### To do
All of the entries, apart from their pictures, are to be copied verbatim.

### Records for processing
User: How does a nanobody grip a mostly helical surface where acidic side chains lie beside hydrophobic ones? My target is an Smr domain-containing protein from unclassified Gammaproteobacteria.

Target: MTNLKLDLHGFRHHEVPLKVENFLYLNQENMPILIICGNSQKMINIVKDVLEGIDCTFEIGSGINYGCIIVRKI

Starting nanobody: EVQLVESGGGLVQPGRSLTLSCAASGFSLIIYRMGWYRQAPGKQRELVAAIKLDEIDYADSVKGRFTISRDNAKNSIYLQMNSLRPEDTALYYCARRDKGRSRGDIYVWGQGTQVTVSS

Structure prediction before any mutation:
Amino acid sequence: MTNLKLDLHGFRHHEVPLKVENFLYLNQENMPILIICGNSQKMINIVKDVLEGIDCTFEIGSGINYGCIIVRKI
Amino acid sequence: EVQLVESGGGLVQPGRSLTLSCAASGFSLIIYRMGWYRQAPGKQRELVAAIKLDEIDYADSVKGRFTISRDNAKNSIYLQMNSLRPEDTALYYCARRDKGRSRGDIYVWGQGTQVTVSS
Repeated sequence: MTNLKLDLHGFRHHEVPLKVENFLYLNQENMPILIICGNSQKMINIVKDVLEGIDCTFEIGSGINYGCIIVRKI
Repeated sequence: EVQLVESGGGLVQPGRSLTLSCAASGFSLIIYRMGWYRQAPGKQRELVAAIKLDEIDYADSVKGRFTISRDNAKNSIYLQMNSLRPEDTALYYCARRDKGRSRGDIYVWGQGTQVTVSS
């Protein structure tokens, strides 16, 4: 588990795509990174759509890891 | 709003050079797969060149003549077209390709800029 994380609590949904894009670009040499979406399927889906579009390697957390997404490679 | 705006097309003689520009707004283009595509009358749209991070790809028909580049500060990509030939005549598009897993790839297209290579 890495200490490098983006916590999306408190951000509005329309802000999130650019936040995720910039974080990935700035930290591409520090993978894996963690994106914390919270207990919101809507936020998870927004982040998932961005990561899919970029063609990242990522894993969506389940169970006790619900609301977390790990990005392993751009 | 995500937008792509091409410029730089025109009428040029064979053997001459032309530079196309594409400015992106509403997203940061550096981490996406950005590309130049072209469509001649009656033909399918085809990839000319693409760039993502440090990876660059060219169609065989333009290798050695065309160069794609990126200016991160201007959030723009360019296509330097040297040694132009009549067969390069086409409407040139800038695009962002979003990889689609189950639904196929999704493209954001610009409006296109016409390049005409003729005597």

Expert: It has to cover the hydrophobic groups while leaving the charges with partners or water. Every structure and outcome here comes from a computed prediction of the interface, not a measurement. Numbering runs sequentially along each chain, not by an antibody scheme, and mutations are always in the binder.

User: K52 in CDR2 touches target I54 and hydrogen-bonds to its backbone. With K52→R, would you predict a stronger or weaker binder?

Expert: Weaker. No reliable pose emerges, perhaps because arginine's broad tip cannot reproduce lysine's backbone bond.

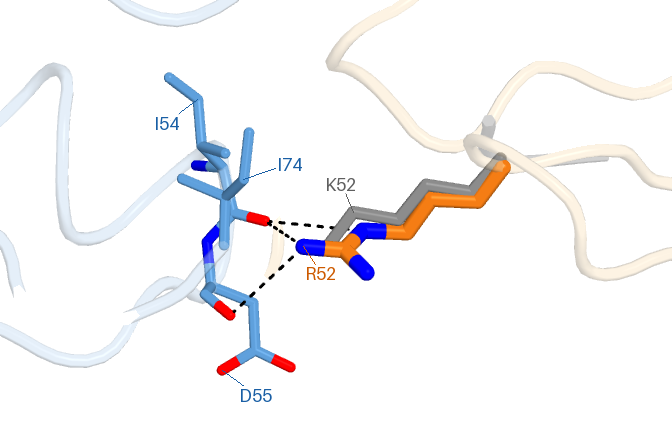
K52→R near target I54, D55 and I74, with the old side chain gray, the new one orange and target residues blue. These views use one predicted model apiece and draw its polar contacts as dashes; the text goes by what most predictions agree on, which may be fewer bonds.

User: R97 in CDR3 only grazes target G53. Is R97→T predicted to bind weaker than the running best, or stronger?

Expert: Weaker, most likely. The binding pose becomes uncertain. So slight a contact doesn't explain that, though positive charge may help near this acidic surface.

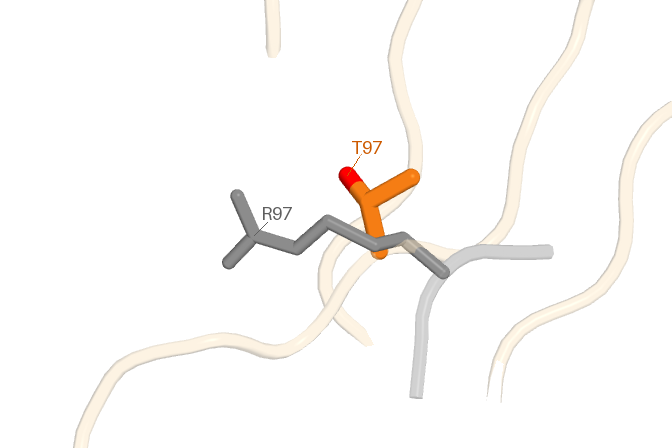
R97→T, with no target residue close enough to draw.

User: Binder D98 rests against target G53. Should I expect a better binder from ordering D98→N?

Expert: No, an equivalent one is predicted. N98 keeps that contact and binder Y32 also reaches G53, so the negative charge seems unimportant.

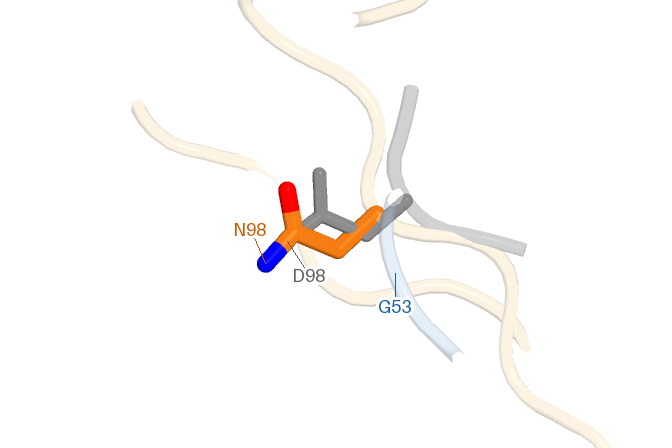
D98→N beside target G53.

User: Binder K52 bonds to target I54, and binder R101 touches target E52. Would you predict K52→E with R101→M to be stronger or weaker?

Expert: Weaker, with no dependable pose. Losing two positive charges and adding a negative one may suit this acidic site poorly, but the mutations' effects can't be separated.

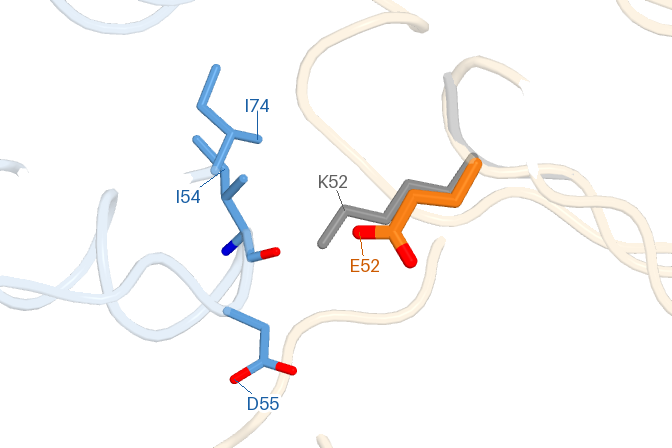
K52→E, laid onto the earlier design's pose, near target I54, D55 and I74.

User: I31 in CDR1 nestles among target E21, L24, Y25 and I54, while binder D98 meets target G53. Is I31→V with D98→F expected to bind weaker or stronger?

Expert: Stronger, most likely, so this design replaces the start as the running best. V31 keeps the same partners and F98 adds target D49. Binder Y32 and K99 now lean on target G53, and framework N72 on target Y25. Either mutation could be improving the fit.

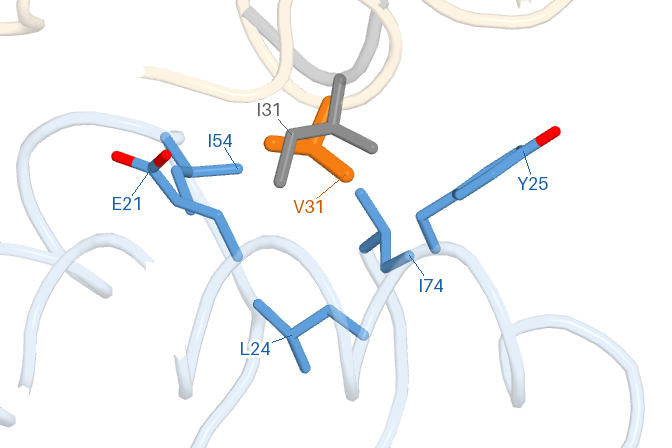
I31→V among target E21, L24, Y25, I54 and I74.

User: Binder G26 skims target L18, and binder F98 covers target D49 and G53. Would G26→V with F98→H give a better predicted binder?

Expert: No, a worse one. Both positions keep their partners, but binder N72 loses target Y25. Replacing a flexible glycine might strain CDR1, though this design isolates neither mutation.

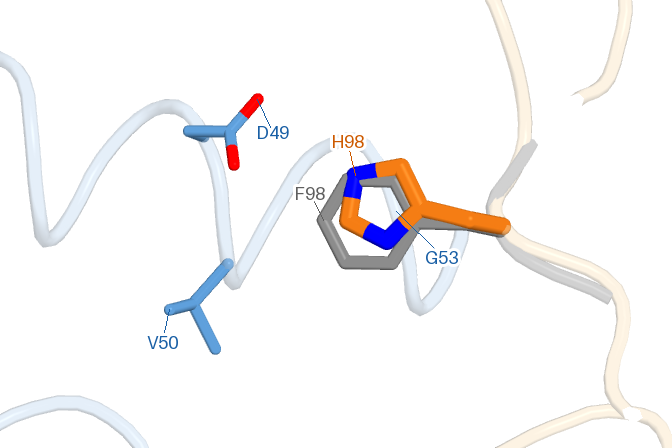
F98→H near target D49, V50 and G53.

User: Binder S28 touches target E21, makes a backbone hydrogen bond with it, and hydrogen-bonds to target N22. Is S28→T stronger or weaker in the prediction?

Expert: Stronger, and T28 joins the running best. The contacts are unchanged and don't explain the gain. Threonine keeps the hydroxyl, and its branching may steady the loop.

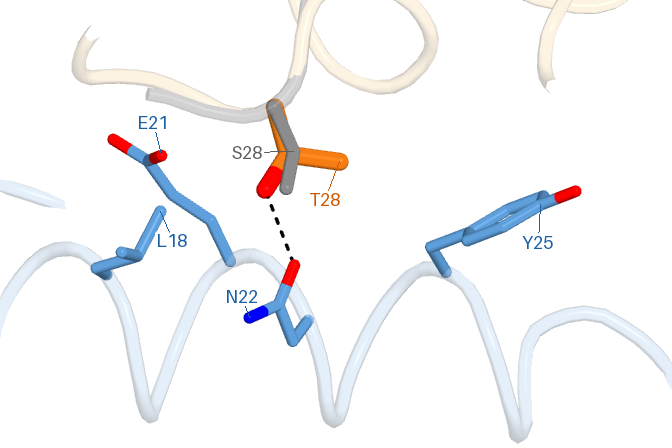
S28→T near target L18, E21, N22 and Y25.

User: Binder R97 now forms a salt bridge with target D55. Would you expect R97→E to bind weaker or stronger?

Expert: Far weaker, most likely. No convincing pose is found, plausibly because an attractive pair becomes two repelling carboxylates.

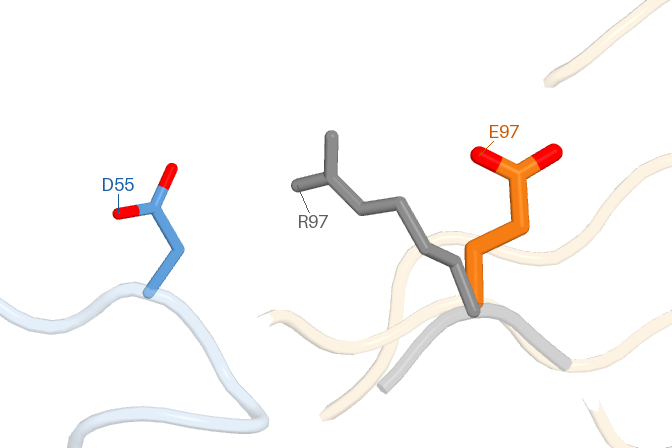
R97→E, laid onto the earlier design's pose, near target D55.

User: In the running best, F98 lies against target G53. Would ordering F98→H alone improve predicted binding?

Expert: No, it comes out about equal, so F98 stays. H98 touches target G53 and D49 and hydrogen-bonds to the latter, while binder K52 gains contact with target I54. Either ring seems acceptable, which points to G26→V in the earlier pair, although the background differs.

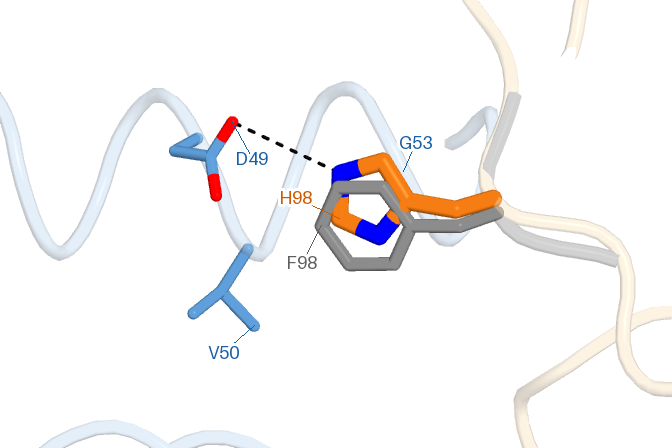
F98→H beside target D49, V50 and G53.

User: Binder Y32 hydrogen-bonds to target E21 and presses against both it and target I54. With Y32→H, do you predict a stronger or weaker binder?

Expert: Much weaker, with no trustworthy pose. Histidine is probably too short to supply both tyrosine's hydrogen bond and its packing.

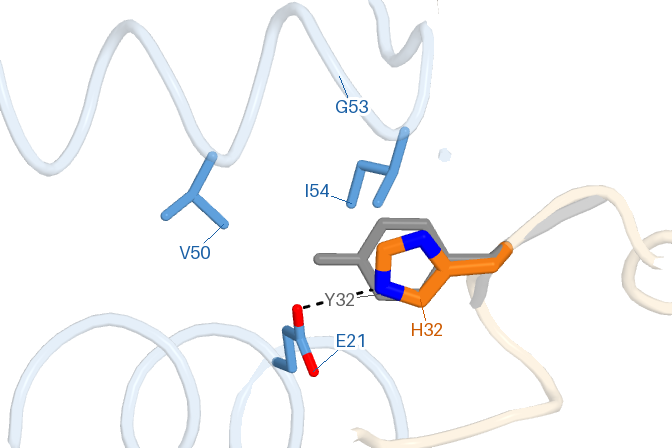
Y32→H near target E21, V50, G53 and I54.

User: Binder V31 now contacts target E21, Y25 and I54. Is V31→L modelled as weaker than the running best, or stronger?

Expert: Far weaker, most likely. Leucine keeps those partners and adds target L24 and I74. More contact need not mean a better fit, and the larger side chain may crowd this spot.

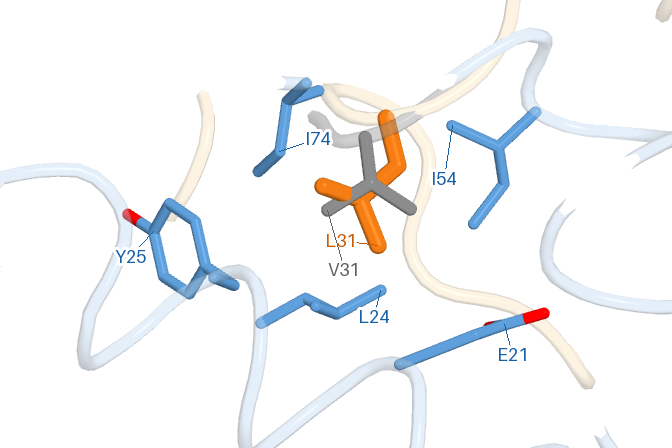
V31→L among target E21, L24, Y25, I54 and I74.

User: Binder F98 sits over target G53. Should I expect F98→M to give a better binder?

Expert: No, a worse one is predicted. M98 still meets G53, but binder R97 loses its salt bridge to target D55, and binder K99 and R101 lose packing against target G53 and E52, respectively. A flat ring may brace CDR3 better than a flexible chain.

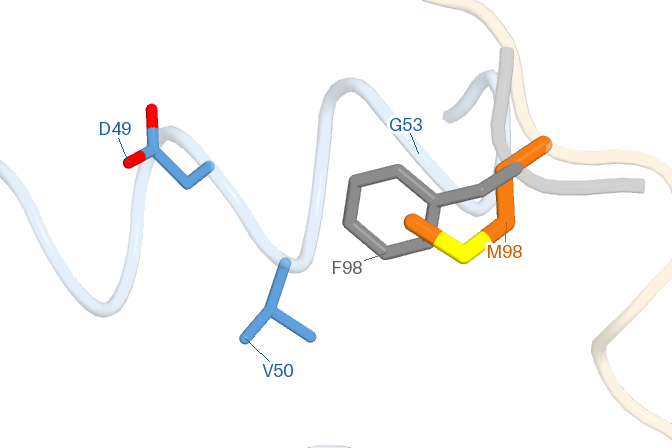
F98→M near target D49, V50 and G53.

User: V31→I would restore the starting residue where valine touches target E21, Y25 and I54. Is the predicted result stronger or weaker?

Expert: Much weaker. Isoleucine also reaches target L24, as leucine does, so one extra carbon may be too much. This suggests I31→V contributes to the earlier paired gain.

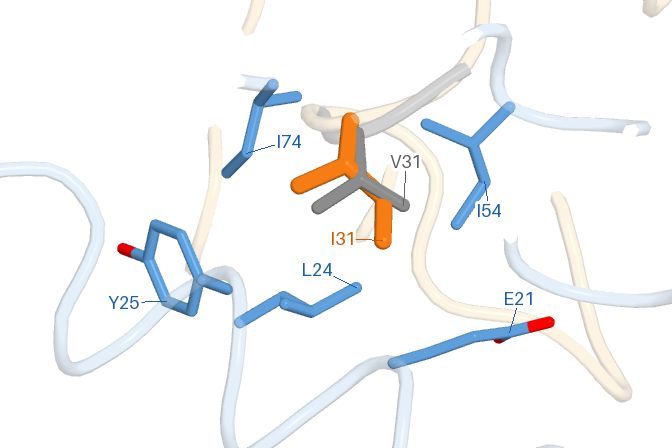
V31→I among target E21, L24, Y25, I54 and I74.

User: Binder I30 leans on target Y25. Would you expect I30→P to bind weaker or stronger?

### Answer area
User: How does a nanobody grip a mostly helical surface where acidic side chains lie beside hydrophobic ones? My target is an Smr domain-containing protein from unclassified Gammaproteobacteria.

Target: MTNLKLDLHGFRHHEVPLKVENFLYLNQENMPILIICGNSQKMINIVKDVLEGIDCTFEIGSGINYGCIIVRKI

Starting nanobody: EVQLVESGGGLVQPGRSLTLSCAASGFSLIIYRMGWYRQAPGKQRELVAAIKLDEIDYADSVKGRFTISRDNAKNSIYLQMNSLRPEDTALYYCARRDKGRSRGDIYVWGQGTQVTVSS

Structure prediction before any mutation:
Amino acid sequence: MTNLKLDLHGFRHHEVPLKVENFLYLNQENMPILIICGNSQKMINIVKDVLEGIDCTFEIGSGINYGCIIVRKI
Amino acid sequence: EVQLVESGGGLVQPGRSLTLSCAASGFSLIIYRMGWYRQAPGKQRELVAAIKLDEIDYADSVKGRFTISRDNAKNSIYLQMNSLRPEDTALYYCARRDKGRSRGDIYVWGQGTQVTVSS
Repeated sequence: MTNLKLDLHGFRHHEVPLKVENFLYLNQENMPILIICGNSQKMINIVKDVLEGIDCTFEIGSGINYGCIIVRKI
Repeated sequence: EVQLVESGGGLVQPGRSLTLSCAASGFSLIIYRMGWYRQAPGKQRELVAAIKLDEIDYADSVKGRFTISRDNAKNSIYLQMNSLRPEDTALYYCARRDKGRSRGDIYVWGQGTQVTVSS
């Protein structure tokens, strides 16, 4: 588990795509990174759509890891 | 709003050079797969060149003549077209390709800029 994380609590949904894009670009040499979406399927889906579009390697957390997404490679 | 705006097309003689520009707004283009595509009358749209991070790809028909580049500060990509030939005549598009897993790839297209290579 890495200490490098983006916590999306408190951000509005329309802000999130650019936040995720910039974080990935700035930290591409520090993978894996963690994106914390919270207990919101809507936020998870927004982040998932961005990561899919970029063609990242990522894993969506389940169970006790619900609301977390790990990005392993751009 | 995500937008792509091409410029730089025109009428040029064979053997001459032309530079196309594409400015992106509403997203940061550096981490996406950005590309130049072209469509001649009656033909399918085809990839000319693409760039993502440090990876660059060219169609065989333009290798050695065309160069794609990126200016991160201007959030723009360019296509330097040297040694132009009549067969390069086409409407040139800038695009962002979003990889689609189950639904196929999704493209954001610009409006296109016409390049005409003729005597």

Expert: It has to cover the hydrophobic groups while leaving the charges with partners or water. Every structure and outcome here comes from a computed prediction of the interface, not a measurement. Numbering runs sequentially along each chain, not by an antibody scheme, and mutations are always in the binder.

User: K52 in CDR2 touches target I54 and hydrogen-bonds to its backbone. With K52→R, would you predict a stronger or weaker binder?

Expert: Weaker. No reliable pose emerges, perhaps because arginine's broad tip cannot reproduce lysine's backbone bond.

K52→R near target I54, D55 and I74, with the old side chain gray, the new one orange and target residues blue. These views use one predicted model apiece and draw its polar contacts as dashes; the text goes by what most predictions agree on, which may be fewer bonds.

User: R97 in CDR3 only grazes target G53. Is R97→T predicted to bind weaker than the running best, or stronger?

Expert: Weaker, most likely. The binding pose becomes uncertain. So slight a contact doesn't explain that, though positive charge may help near this acidic surface.

R97→T, with no target residue close enough to draw.

User: Binder D98 rests against target G53. Should I expect a better binder from ordering D98→N?

Expert: No, an equivalent one is predicted. N98 keeps that contact and binder Y32 also reaches G53, so the negative charge seems unimportant.

D98→N beside target G53.

User: Binder K52 bonds to target I54, and binder R101 touches target E52. Would you predict K52→E with R101→M to be stronger or weaker?

Expert: Weaker, with no dependable pose. Losing two positive charges and adding a negative one may suit this acidic site poorly, but the mutations' effects can't be separated.

K52→E, laid onto the earlier design's pose, near target I54, D55 and I74.

User: I31 in CDR1 nestles among target E21, L24, Y25 and I54, while binder D98 meets target G53. Is I31→V with D98→F expected to bind weaker or stronger?

Expert: Stronger, most likely, so this design replaces the start as the running best. V31 keeps the same partners and F98 adds target D49. Binder Y32 and K99 now lean on target G53, and framework N72 on target Y25. Either mutation could be improving the fit.

I31→V among target E21, L24, Y25, I54 and I74.

User: Binder G26 skims target L18, and binder F98 covers target D49 and G53. Would G26→V with F98→H give a better predicted binder?

Expert: No, a worse one. Both positions keep their partners, but binder N72 loses target Y25. Replacing a flexible glycine might strain CDR1, though this design isolates neither mutation.

F98→H near target D49, V50 and G53.

User: Binder S28 touches target E21, makes a backbone hydrogen bond with it, and hydrogen-bonds to target N22. Is S28→T stronger or weaker in the prediction?

Expert: Stronger, and T28 joins the running best. The contacts are unchanged and don't explain the gain. Threonine keeps the hydroxyl, and its branching may steady the loop.

S28→T near target L18, E21, N22 and Y25.

User: Binder R97 now forms a salt bridge with target D55. Would you expect R97→E to bind weaker or stronger?

Expert: Far weaker, most likely. No convincing pose is found, plausibly because an attractive pair becomes two repelling carboxylates.

R97→E, laid onto the earlier design's pose, near target D55.

User: In the running best, F98 lies against target G53. Would ordering F98→H alone improve predicted binding?

Expert: No, it comes out about equal, so F98 stays. H98 touches target G53 and D49 and hydrogen-bonds to the latter, while binder K52 gains contact with target I54. Either ring seems acceptable, which points to G26→V in the earlier pair, although the background differs.

F98→H beside target D49, V50 and G53.

User: Binder Y32 hydrogen-bonds to target E21 and presses against both it and target I54. With Y32→H, do you predict a stronger or weaker binder?

Expert: Much weaker, with no trustworthy pose. Histidine is probably too short to supply both tyrosine's hydrogen bond and its packing.

Y32→H near target E21, V50, G53 and I54.

User: Binder V31 now contacts target E21, Y25 and I54. Is V31→L modelled as weaker than the running best, or stronger?

Expert: Far weaker, most likely. Leucine keeps those partners and adds target L24 and I74. More contact need not mean a better fit, and the larger side chain may crowd this spot.

V31→L among target E21, L24, Y25, I54 and I74.

User: Binder F98 sits over target G53. Should I expect F98→M to give a better binder?

Expert: No, a worse one is predicted. M98 still meets G53, but binder R97 loses its salt bridge to target D55, and binder K99 and R101 lose packing against target G53 and E52, respectively. A flat ring may brace CDR3 better than a flexible chain.

F98→M near target D49, V50 and G53.

User: V31→I would restore the starting residue where valine touches target E21, Y25 and I54. Is the predicted result stronger or weaker?

Expert: Much weaker. Isoleucine also reaches target L24, as leucine does, so one extra carbon may be too much. This suggests I31→V contributes to the earlier paired gain.

V31→I among target E21, L24, Y25, I54 and I74.

User: Binder I30 leans on target Y25. Would you expect I30→P to bind weaker or stronger?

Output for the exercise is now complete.